Institutionalizing Knowledge Management
Companies are moving toward integrated Quality Management Systems (QMS) that prioritize knowledge retention. This includes the use of digital twins, video-based training modules, and structured "lessons learned" databases that archive not just successful results, but the failed experiments that define the boundaries of the process.
Analytical Readiness
Investment in analytical readiness is paramount. By developing robust, standardized assays that are less reliant on subjective operator interpretation, companies can reduce the "human noise" in their data. This involves selecting CDMO partners that don’t just provide "capacity," but offer deep, modality-specific expertise and a proven track record of successful tech transfer governance.

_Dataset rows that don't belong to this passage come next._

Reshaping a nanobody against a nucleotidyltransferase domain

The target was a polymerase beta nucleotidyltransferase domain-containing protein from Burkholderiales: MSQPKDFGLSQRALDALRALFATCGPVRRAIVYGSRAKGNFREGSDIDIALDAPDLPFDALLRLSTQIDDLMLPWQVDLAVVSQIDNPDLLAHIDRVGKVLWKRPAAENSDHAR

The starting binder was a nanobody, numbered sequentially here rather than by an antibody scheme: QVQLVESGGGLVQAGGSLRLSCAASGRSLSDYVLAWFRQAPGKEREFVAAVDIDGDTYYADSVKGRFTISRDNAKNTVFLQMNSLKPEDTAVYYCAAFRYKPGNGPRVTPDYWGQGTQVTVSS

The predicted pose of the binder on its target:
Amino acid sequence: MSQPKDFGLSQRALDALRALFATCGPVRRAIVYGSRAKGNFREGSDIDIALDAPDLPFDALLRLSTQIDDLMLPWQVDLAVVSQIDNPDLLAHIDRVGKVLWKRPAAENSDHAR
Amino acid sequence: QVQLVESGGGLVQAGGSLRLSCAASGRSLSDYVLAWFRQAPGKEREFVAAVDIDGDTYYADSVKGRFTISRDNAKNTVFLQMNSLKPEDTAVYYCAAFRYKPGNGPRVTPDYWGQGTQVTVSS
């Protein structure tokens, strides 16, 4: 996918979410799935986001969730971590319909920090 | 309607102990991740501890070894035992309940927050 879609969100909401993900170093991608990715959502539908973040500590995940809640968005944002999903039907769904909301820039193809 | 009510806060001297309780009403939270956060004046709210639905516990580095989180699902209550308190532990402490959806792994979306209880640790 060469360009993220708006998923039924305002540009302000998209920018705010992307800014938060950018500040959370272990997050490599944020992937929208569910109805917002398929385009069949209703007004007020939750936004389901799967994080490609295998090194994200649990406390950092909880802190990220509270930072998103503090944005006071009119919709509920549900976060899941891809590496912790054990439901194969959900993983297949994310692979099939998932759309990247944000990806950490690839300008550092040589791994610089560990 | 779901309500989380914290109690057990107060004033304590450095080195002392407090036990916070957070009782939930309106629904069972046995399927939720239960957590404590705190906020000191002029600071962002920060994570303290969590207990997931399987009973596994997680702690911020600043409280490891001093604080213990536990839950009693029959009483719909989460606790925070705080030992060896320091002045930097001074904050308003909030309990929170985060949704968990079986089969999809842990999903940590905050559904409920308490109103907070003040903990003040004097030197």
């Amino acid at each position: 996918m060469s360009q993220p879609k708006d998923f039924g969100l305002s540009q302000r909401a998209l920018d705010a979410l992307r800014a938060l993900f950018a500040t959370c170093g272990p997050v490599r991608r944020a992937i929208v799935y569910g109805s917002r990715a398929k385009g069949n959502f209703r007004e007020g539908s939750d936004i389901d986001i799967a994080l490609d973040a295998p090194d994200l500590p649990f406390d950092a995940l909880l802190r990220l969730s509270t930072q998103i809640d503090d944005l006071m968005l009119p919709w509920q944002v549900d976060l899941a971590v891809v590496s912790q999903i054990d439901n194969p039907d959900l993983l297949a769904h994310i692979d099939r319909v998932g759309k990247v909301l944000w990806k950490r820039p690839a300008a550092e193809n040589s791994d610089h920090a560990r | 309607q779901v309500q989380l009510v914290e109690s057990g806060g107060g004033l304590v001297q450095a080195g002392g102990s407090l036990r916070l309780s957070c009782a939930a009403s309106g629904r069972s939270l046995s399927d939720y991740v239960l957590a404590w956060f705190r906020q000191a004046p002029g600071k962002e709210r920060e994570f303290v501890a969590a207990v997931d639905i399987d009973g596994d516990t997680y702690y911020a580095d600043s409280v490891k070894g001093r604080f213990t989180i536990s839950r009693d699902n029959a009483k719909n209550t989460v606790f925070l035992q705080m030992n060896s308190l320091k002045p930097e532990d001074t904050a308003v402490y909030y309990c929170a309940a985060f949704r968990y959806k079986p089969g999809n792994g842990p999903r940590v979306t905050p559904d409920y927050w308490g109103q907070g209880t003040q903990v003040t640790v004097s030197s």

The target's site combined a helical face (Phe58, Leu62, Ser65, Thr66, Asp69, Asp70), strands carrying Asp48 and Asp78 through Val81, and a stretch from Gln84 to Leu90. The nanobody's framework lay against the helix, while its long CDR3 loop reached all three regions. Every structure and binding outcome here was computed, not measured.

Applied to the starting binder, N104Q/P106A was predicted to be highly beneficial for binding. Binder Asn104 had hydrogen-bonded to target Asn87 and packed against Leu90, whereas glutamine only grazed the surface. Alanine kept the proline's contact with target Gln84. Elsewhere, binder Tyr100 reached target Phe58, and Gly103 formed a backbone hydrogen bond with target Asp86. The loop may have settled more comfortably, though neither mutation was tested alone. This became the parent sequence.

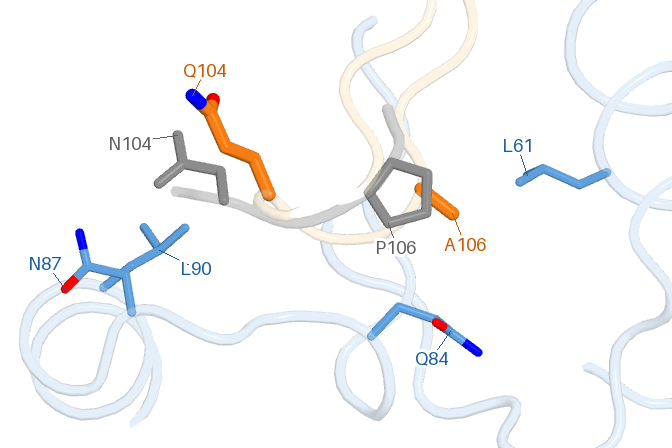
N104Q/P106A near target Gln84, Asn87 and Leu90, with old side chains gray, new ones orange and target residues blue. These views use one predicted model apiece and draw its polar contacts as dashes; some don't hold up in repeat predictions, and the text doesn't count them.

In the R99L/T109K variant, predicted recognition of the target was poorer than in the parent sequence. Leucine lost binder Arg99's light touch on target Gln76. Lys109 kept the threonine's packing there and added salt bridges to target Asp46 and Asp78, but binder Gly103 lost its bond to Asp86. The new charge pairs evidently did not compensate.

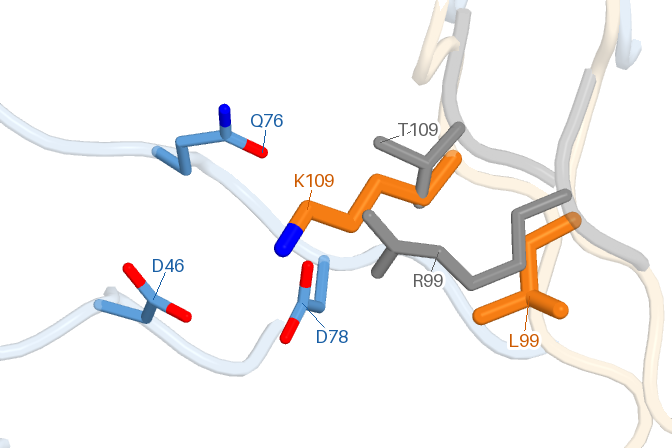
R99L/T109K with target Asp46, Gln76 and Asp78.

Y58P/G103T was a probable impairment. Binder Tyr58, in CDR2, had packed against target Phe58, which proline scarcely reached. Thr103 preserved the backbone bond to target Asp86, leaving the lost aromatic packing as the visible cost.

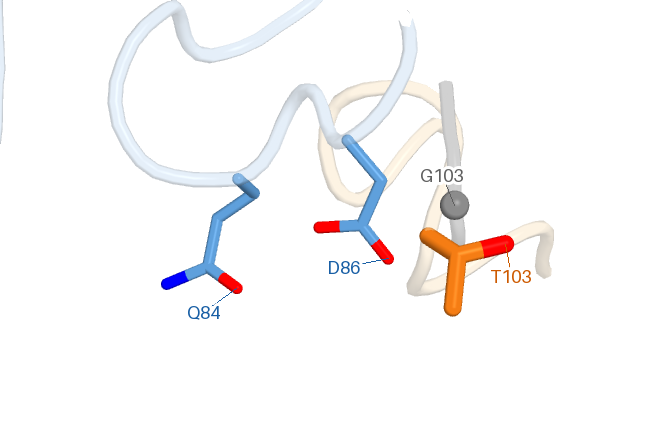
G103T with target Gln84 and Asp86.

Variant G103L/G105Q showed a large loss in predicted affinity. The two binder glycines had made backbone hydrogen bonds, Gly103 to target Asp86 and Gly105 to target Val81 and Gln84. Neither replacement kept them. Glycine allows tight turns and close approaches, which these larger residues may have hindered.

Governance and Change Control
"Founders can mitigate these risks by designing for transfer early, institutionalizing knowledge management, and embedding strong governance and change-control discipline from the outset," says Chen. This governance must extend across the entire manufacturing network, ensuring that jurisdictional differences and supply chain variables are accounted for before the first batch is produced.
The Path Forward: Moving Beyond Compliance
The loss of tacit knowledge is a quiet, ongoing failure that directly impacts patient outcomes. When technology transfer is incomplete, the result is often higher costs, longer timelines, and a diminished ability to innovate.
For the biopharma industry, the challenge is clear: it must transition from a culture that views documentation as a regulatory hurdle to one that views knowledge management as a core intellectual asset. As we enter an era of increasingly personalized and complex medicine, the companies that succeed will be those that realize that the most valuable part of their process isn’t just the formula in the patent—it’s the accumulated wisdom of the scientists who brought it to life.
By embedding knowledge management into the digital fabric of the organization—from the earliest research bench to the final commercial fill-finish—the industry can ensure that when people move, their expertise stays, and the progress of life-saving therapies continues uninterrupted.